(Stored entries)
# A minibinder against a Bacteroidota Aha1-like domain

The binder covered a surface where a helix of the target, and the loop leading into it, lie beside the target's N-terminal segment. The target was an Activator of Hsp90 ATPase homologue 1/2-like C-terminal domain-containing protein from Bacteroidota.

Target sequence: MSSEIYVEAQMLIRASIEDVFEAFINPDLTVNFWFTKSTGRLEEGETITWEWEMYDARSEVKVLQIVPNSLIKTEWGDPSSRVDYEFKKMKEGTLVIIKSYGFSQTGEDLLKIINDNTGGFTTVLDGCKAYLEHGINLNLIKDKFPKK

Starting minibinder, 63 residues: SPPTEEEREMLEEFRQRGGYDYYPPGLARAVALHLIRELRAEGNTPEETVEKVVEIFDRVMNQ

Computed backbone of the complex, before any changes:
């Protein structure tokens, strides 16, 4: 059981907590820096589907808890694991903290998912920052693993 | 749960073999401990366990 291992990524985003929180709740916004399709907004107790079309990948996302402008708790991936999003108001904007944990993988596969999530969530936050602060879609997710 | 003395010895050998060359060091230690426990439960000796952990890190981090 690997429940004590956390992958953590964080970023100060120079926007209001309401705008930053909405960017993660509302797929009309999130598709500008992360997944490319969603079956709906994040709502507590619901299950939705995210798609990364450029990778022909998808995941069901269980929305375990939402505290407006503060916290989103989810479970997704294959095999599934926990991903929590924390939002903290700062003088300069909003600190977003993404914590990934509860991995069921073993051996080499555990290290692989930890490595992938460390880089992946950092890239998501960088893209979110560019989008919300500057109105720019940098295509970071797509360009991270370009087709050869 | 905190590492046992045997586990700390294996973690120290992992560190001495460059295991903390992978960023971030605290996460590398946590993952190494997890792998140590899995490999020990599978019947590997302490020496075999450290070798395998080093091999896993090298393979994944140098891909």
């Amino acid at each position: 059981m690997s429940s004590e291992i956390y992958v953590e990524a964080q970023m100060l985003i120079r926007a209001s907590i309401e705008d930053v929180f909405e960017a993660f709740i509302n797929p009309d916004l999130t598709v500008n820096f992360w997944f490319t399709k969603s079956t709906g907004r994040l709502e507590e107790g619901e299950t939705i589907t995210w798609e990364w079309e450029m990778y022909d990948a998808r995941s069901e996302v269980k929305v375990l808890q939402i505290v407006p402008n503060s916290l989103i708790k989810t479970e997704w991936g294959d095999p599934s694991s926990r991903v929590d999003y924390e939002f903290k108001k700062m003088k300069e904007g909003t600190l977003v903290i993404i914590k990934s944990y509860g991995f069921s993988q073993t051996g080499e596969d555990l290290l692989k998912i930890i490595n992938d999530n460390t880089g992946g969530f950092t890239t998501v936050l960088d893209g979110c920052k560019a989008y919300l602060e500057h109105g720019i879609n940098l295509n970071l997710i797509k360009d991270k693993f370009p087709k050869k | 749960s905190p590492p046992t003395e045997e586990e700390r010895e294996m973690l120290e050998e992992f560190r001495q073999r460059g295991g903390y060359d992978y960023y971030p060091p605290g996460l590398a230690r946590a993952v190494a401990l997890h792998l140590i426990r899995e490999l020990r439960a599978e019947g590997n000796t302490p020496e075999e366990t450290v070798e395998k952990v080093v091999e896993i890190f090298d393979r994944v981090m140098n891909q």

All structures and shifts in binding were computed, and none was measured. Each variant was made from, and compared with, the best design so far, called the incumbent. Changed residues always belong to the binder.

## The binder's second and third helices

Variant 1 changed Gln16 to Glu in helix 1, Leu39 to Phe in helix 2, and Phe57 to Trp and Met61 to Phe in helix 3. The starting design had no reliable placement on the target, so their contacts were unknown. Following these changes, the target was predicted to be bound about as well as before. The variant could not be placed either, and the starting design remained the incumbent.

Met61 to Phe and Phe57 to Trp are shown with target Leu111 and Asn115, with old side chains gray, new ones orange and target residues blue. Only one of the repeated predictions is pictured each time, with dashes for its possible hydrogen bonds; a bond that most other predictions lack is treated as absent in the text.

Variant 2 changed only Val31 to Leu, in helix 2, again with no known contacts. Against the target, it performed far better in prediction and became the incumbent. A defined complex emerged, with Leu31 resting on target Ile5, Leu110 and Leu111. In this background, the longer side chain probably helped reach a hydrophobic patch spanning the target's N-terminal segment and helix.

**Work task**
The lines from the top of the data above down to the line containing "Computed backbone of" are to be copied exactly; no other line should appear.

**Your response**
# A minibinder against a Bacteroidota Aha1-like domain

The binder covered a surface where a helix of the target, and the loop leading into it, lie beside the target's N-terminal segment. The target was an Activator of Hsp90 ATPase homologue 1/2-like C-terminal domain-containing protein from Bacteroidota.

Target sequence: MSSEIYVEAQMLIRASIEDVFEAFINPDLTVNFWFTKSTGRLEEGETITWEWEMYDARSEVKVLQIVPNSLIKTEWGDPSSRVDYEFKKMKEGTLVIIKSYGFSQTGEDLLKIINDNTGGFTTVLDGCKAYLEHGINLNLIKDKFPKK

Starting minibinder, 63 residues: SPPTEEEREMLEEFRQRGGYDYYPPGLARAVALHLIRELRAEGNTPEETVEKVVEIFDRVMNQ

Computed backbone of the complex, before any changes:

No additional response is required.